What we cannot compare – what we will not know – is the effect such big numbers have on the potential investors. How the cost of living in the Premiership and outside it affects the business men and other would be chairmen when they come to look at buying clubs. Mike Ashley at Newcastle United arrived admitting that the club could never compete in a cash fight with their Premiership rivals and his decision to buy the St James Park club is hardly unquestioned. How many other Ashleys who could be investing are looking at the voracious appetite for money and deciding to stay away.

How often is that happening lower down the ladder? What would be the point of buying a Championship club, a League One or Two club, when you look at the cost of doing business at the top level and decide it is more suited to countries and corporations rather than football supporters with deep pockets.
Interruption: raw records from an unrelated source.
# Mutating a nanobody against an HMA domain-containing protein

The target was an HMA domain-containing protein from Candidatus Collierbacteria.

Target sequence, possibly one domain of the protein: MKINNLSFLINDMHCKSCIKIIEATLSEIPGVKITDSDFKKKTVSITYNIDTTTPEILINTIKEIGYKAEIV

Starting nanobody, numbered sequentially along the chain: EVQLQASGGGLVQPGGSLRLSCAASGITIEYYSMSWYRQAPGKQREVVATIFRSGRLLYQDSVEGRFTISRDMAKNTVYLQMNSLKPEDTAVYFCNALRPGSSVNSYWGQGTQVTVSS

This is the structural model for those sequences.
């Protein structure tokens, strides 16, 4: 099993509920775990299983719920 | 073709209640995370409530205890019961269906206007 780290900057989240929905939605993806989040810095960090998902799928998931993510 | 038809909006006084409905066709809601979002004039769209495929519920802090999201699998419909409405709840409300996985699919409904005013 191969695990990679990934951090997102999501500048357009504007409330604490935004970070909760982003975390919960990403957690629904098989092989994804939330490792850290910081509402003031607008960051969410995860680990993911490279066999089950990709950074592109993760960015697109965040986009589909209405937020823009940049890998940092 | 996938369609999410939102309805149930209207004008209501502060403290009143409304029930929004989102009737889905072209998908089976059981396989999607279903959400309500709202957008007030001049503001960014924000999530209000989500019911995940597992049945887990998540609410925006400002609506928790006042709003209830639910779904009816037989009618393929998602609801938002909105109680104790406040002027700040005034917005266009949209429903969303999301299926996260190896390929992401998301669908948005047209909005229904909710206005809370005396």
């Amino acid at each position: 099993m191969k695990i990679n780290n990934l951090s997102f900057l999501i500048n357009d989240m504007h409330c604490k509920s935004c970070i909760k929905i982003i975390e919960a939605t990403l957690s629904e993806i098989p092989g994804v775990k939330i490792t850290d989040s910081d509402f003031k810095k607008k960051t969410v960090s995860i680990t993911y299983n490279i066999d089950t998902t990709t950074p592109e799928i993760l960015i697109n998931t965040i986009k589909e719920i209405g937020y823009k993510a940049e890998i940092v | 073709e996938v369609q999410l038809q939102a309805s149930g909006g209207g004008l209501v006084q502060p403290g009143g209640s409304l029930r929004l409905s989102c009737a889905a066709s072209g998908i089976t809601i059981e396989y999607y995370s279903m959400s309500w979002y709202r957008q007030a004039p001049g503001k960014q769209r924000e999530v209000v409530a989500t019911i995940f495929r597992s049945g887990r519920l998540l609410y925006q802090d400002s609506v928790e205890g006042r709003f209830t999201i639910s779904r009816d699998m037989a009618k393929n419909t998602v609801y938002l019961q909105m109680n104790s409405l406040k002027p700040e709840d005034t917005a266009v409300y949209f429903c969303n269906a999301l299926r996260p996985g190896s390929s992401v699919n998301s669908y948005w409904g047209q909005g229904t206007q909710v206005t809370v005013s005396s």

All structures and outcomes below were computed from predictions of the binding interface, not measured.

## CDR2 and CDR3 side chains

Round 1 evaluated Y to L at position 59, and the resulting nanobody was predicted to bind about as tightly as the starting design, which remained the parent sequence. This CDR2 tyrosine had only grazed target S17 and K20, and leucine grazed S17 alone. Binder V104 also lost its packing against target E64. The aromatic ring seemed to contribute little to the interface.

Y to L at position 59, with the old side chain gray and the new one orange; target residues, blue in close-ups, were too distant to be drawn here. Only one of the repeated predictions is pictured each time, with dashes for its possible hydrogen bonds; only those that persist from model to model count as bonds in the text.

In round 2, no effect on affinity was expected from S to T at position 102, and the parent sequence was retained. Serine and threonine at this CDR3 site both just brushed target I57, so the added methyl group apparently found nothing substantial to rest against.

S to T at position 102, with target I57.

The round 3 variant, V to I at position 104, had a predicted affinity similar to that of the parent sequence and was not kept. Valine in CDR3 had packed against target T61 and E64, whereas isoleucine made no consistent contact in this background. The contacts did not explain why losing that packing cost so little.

Of course none of this matters. Manchester City’s deep pockets enable them to buy unsettled Brazilians and struggle with relegation while Liverpool spend not massive amounts and top the Premiership. If you want to progress your club at every level then run it well, build permanency in management and structure and progress will be made. Manchester City are less of a threat to the Premiership title this year than they were last under Sven Goran Errikson and still the same danger as they were when they employed Joe Royle or Kevin Keegan – none.

However trickle down economics rule in football and aside from perceived problems for would be investors there is a very real issue with inflation which football has no beginning in answering. Football’s finances are so out of the control of football’s authorities it is almost impossible to see them coming back in.

Manchester City, Shrewsbury Town, Gretna. No club is ever required to prove sustainability to their spending plans and in the latter case it is the community which ends up suffering as it loses an asset.

We can count the losses with ease but have no way of tallying how many good people who could improve the game stand on the sidelines as the wheels of finance spin faster and faster.